-- EXERCISE --
Going line by line through the records below, count those with the word "mutant" and give only the count.

Data extracted from a collection
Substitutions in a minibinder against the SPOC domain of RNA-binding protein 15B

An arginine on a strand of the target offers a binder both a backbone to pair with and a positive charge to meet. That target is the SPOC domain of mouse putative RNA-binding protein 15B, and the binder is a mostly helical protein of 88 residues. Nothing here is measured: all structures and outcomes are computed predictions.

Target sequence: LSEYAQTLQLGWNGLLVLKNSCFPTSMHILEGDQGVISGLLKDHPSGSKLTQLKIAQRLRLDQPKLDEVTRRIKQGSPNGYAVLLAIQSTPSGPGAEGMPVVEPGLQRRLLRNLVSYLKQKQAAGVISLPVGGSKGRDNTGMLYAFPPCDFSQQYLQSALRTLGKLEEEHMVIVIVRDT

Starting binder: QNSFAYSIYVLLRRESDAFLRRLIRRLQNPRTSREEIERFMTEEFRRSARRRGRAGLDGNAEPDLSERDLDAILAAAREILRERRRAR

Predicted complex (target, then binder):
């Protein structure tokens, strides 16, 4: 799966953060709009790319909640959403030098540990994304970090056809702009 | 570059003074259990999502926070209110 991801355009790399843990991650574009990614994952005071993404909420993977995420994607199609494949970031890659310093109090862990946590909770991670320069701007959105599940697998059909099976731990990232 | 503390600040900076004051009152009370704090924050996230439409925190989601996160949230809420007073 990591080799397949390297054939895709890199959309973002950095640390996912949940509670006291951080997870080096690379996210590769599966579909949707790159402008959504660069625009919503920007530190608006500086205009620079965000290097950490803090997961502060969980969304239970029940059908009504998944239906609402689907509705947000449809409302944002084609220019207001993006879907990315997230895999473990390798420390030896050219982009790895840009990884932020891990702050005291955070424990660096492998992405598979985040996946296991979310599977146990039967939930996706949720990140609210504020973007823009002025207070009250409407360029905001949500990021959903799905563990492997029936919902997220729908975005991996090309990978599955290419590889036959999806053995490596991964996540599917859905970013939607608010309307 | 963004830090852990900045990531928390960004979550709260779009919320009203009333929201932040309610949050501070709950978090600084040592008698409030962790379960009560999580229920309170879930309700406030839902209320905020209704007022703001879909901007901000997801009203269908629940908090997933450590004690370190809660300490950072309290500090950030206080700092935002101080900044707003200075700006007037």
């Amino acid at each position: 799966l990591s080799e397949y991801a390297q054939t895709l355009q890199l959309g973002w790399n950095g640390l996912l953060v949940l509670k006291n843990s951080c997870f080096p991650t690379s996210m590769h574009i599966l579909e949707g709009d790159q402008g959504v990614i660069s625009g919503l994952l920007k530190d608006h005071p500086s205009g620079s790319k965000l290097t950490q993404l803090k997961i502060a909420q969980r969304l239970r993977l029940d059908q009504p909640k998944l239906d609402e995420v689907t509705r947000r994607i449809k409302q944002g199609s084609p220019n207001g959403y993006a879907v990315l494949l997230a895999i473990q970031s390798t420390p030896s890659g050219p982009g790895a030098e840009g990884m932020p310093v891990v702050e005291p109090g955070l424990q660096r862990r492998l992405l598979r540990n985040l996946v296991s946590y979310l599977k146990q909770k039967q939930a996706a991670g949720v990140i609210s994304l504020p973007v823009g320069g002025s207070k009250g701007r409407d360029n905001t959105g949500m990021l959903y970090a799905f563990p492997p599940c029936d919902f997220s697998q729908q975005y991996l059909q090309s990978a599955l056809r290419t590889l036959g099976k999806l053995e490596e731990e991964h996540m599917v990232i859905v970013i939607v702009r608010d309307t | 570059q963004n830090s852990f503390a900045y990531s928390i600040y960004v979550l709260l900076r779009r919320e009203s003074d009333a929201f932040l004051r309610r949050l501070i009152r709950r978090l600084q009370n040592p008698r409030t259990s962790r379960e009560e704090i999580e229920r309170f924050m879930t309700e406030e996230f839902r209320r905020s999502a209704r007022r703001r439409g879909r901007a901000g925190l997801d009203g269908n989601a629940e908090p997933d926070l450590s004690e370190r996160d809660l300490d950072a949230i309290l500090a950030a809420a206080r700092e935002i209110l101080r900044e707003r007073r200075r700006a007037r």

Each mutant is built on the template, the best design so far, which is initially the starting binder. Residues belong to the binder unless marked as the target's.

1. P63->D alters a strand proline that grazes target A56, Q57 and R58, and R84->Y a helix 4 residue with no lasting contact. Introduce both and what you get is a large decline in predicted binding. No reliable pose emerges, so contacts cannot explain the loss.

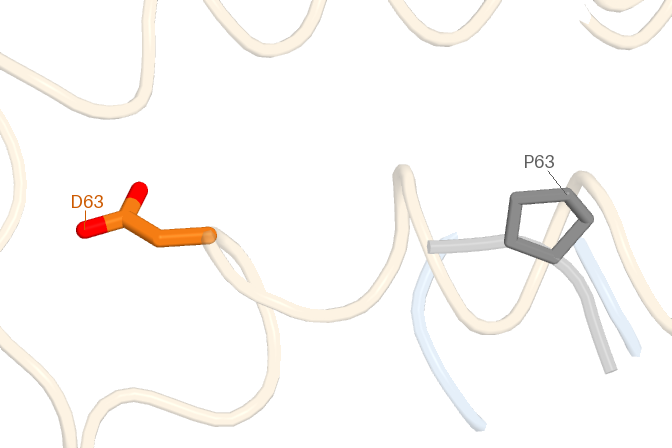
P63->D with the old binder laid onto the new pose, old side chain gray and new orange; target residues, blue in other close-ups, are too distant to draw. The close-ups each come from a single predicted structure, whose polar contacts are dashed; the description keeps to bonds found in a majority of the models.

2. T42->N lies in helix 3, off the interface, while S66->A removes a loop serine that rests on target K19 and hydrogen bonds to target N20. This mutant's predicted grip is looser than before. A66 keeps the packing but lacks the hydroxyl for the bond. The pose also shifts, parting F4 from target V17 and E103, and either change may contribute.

-- OUTPUT FOR THIS EXERCISE --
2